Reedereien beschuldigen Spediteure der Preistreiberei angesichts der Rotmeer-Krise
Reedereien und Spediteure äußern wachsende Besorgnis über angebliche Preistreiberei durch Reedereien auf den Routen von Asien nach Europa. Sie verweisen auf erhebliche Gebührenerhöhungen, die Spitzenzuschläge, gestiegene Treibstoffkosten und Sicherheitszuschläge im Zusammenhang mit der Rotmeer-Schifffahrtskrise kombinieren und ab Januar zu einer einzigen Gebühr zusammengefasst werden sollen.
Ein anonymer Spediteur gab bekannt, dass Reedereien im Dezember 1.400 $/FEU (40-Fuß-Standardcontainer) angeboten hätten, was ab Januar auf 5.200 $/FEU und 4.000 $ für einen 20-Fuß-Container ansteigen werde. Nach dem chinesischen Neujahr erwarten sie einen weiteren Anstieg auf 12.000-15.000 $/FEU. Es besteht Unsicherheit darüber, wie diese Gebühren angewendet werden, mit Fragen zu Sicherheitszuschlägen für um das Kap umgeleitete Schiffe und zusätzlichen Treibstoffkosten für diejenigen, die den Suezkanal passieren.
Obwohl die Frachtraten für Dezember eingehalten wurden, wird Maersks Ankündigung, die Suezkanal-Dienste am 24. Dezember wieder aufzunehmen, mit Skepsis aufgenommen. Trotz der Einführung der Operation Prosperity Guardian (OPG) zur Sicherung der Routen im Roten Meer/Golf von Aden bestehen bei Branchenteilnehmern weiterhin Zweifel.
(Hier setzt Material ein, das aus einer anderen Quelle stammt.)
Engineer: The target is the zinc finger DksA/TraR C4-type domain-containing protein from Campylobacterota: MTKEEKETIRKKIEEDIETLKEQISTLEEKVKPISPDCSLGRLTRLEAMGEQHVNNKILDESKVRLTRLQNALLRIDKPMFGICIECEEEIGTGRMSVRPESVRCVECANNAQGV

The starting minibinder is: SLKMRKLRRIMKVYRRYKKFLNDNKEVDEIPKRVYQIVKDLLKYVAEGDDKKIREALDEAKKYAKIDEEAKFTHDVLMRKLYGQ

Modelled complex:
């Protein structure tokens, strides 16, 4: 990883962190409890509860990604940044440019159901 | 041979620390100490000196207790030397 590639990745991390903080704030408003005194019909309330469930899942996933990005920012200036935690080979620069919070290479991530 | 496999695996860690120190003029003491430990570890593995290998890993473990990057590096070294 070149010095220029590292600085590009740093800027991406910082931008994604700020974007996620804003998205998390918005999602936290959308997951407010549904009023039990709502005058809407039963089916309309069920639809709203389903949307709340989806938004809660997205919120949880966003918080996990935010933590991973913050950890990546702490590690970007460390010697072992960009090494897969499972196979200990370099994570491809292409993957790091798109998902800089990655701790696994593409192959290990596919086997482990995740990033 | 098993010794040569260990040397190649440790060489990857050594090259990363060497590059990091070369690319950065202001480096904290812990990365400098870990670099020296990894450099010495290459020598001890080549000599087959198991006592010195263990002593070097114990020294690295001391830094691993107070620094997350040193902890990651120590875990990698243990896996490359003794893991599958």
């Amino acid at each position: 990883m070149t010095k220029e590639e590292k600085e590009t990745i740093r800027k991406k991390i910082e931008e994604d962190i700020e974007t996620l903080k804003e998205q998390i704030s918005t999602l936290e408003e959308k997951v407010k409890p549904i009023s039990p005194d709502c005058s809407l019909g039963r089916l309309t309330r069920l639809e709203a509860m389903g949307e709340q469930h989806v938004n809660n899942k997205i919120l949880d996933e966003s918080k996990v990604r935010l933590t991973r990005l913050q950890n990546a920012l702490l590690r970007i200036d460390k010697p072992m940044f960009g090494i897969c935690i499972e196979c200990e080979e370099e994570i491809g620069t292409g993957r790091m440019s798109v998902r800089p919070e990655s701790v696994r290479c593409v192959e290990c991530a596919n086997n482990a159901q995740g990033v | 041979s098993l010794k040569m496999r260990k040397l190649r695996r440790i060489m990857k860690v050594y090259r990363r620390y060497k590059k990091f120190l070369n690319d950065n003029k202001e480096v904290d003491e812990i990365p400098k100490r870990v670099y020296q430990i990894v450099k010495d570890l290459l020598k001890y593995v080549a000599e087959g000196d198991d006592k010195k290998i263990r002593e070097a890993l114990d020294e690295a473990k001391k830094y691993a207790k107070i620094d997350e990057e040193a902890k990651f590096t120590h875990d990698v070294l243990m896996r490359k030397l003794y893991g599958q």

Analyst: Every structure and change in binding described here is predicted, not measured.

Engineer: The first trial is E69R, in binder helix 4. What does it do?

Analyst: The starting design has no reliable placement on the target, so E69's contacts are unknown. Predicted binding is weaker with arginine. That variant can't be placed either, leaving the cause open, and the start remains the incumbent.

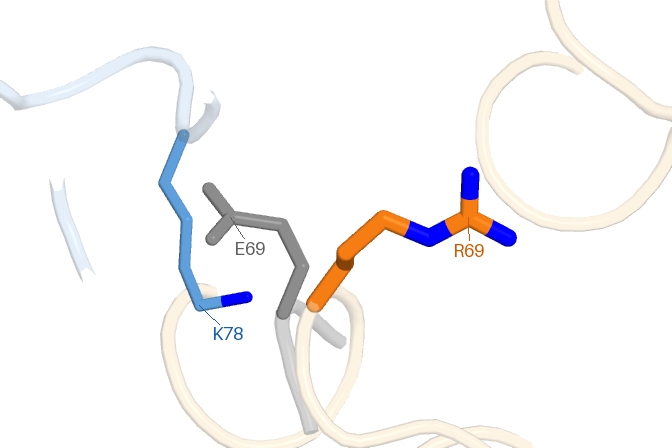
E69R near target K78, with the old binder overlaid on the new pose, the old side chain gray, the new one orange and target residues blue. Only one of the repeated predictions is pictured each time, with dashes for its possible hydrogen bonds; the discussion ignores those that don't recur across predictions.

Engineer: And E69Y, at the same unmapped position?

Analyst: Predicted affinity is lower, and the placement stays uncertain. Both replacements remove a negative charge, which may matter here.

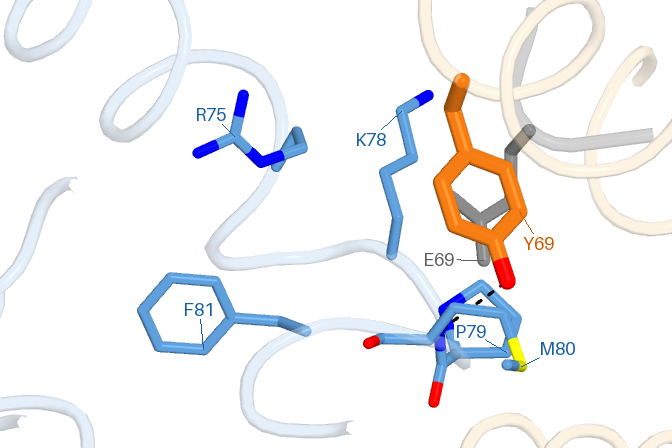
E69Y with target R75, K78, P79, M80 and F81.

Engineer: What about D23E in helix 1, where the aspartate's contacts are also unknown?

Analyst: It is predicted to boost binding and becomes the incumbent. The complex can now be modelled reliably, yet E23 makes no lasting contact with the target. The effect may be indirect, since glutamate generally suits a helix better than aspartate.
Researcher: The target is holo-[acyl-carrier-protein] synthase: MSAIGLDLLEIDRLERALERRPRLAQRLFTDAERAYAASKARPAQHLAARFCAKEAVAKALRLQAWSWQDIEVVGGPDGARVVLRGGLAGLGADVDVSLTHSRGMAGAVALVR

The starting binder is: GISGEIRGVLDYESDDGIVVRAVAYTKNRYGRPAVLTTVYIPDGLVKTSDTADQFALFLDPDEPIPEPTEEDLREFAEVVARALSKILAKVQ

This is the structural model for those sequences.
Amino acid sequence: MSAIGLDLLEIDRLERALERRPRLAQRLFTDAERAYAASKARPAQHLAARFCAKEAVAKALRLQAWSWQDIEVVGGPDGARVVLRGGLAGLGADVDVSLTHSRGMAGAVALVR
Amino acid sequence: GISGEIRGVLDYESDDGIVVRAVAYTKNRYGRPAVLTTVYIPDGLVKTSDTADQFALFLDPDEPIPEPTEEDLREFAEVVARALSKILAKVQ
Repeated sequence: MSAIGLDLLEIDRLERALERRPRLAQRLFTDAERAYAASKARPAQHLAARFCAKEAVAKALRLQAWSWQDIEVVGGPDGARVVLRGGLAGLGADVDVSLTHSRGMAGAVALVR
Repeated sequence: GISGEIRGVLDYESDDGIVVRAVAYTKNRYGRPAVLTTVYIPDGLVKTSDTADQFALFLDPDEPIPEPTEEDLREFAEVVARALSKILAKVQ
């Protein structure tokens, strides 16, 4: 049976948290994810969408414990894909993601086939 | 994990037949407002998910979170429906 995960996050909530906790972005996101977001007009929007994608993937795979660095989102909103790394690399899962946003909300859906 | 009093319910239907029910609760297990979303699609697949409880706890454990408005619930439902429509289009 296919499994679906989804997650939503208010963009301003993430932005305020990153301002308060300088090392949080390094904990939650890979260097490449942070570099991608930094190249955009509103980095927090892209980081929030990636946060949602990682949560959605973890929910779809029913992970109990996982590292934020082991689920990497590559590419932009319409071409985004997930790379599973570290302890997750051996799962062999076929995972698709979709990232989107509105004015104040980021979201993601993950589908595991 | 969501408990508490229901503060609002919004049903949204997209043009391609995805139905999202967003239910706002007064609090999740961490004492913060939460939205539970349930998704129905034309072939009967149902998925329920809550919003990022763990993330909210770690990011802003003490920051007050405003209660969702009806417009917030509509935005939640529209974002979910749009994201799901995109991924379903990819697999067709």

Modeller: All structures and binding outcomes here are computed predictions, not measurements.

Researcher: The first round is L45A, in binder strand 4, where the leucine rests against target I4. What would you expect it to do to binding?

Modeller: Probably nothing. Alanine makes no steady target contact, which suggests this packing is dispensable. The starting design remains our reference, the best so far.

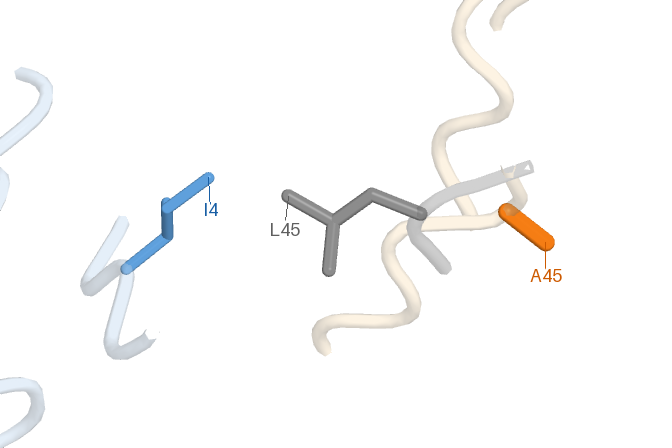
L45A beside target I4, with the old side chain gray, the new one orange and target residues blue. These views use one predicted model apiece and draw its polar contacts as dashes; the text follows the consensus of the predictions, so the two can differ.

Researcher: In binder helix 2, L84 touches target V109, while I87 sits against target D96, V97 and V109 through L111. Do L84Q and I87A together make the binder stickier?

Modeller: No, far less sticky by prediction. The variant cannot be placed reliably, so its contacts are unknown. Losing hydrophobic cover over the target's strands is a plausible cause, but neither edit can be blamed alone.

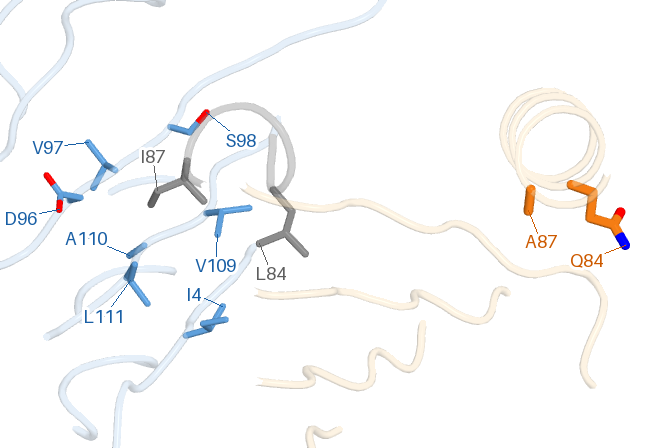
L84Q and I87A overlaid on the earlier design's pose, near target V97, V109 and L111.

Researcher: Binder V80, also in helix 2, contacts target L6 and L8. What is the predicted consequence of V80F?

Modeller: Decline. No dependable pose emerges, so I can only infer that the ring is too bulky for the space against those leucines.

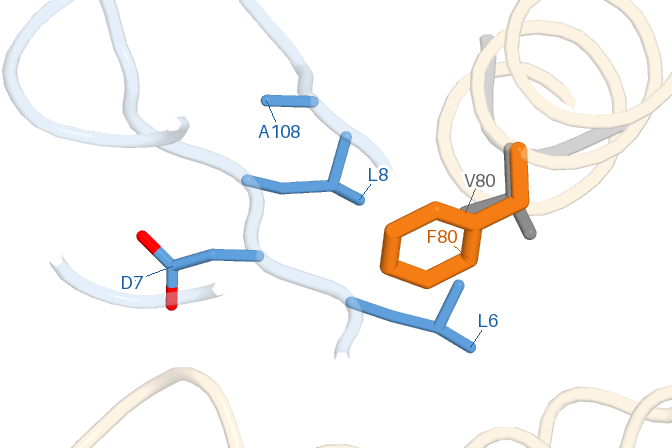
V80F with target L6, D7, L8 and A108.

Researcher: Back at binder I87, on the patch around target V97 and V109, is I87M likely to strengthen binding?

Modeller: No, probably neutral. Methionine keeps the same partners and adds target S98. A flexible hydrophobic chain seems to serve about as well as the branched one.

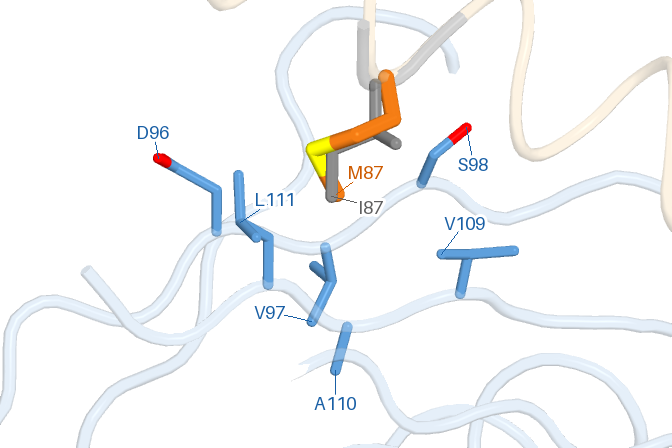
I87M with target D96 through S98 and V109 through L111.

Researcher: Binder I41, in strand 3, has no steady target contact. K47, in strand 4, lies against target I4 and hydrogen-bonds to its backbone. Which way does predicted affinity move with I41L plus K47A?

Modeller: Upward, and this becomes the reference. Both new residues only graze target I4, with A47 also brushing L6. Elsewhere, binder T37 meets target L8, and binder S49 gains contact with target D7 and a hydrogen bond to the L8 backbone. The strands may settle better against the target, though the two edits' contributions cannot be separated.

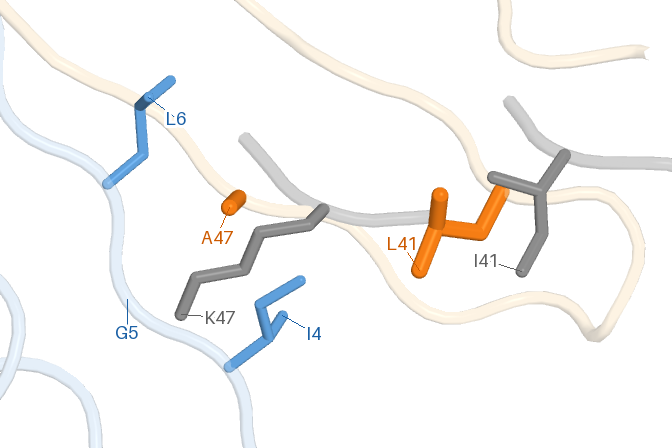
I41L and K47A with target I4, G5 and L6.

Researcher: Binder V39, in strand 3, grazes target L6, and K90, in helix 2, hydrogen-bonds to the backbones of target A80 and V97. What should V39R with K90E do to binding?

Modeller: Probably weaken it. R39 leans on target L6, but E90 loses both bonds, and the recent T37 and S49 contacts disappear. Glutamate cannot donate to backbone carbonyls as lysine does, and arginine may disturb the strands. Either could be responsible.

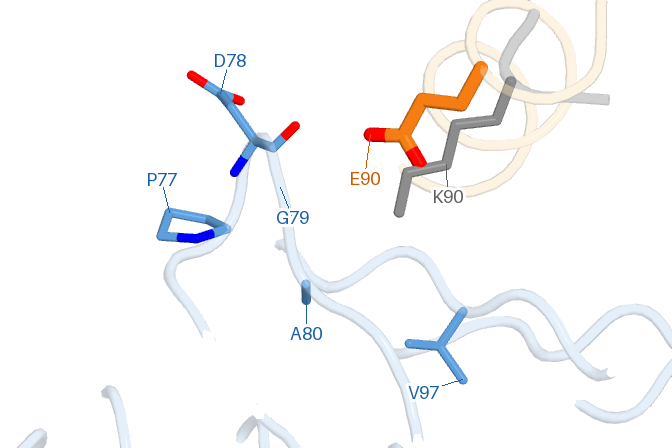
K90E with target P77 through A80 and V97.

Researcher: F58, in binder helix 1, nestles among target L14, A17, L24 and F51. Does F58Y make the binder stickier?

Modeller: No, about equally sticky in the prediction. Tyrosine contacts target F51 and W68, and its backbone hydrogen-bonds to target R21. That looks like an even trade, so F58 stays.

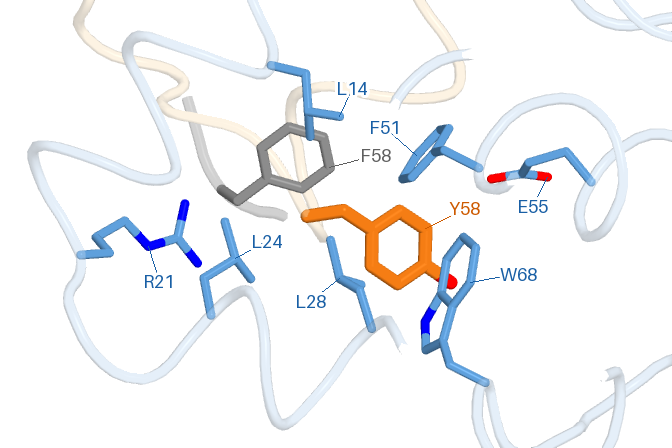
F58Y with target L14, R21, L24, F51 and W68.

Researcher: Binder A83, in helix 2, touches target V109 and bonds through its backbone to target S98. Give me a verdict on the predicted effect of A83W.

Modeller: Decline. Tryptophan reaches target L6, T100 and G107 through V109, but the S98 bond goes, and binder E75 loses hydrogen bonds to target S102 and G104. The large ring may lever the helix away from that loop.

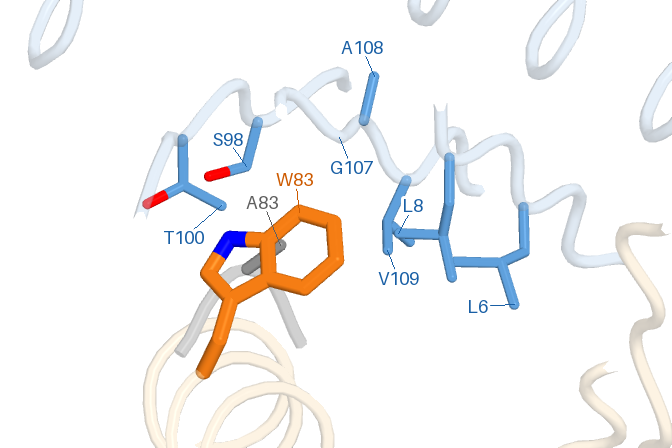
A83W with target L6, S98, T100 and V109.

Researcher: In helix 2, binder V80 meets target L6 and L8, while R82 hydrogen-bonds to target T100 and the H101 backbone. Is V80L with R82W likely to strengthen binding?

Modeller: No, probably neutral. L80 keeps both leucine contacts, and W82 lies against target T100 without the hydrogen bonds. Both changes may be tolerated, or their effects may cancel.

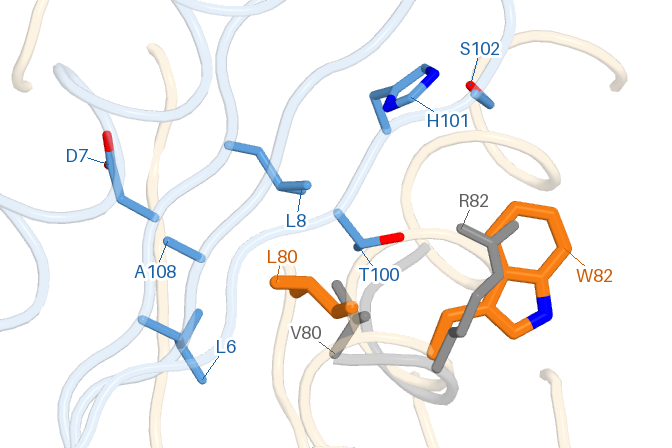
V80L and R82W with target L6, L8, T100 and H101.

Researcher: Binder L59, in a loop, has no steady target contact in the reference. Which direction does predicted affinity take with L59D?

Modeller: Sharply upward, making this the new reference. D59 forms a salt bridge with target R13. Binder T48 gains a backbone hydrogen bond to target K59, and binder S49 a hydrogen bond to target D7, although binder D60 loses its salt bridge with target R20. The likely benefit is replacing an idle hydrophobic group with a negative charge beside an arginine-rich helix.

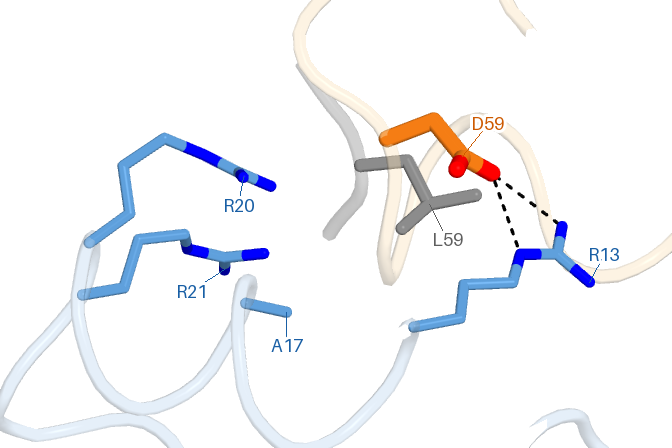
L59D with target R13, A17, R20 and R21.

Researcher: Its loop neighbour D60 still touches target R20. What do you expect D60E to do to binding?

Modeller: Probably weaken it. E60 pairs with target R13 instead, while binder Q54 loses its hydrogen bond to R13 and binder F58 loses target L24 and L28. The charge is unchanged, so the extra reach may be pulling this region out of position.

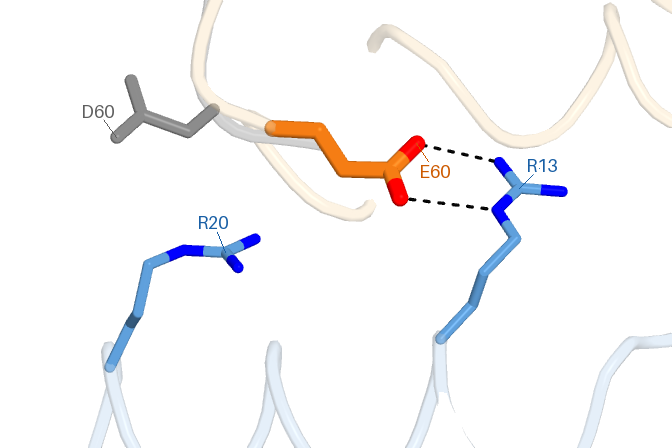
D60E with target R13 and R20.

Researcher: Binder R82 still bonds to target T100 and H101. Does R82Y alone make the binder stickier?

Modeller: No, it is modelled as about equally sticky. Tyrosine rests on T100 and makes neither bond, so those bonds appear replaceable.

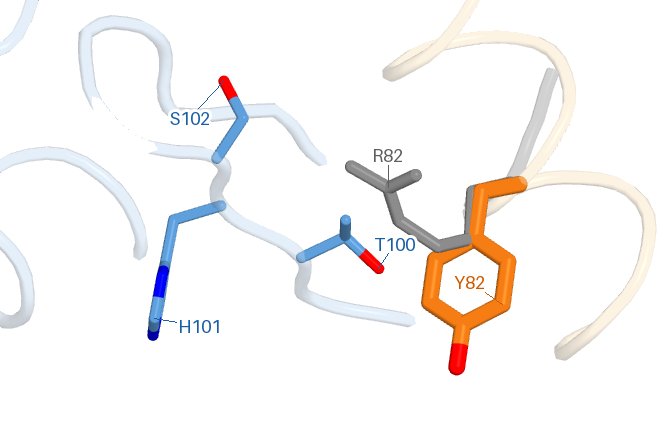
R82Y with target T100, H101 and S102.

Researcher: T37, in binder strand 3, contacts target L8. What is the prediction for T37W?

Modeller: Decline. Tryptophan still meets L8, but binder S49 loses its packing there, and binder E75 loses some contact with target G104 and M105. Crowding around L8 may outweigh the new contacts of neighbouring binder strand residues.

Der Spediteur argumentiert, dass die Vorstellung einer Spitzenzeit von den Reedereien künstlich geschaffen werde, ein Gefühl, das auch Peter Sand, Chefanalyst bei Xeneta, teilt. Sand bestreitet einen Kapazitätsengpass und verweist auf den verstärkten Einsatz von Schiffen und verschiedene Taktiken zur Kapazitätsbegrenzung.
Angriffe im Roten Meer haben zu Umleitungen von Schiffen um das Kap der Guten Hoffnung geführt.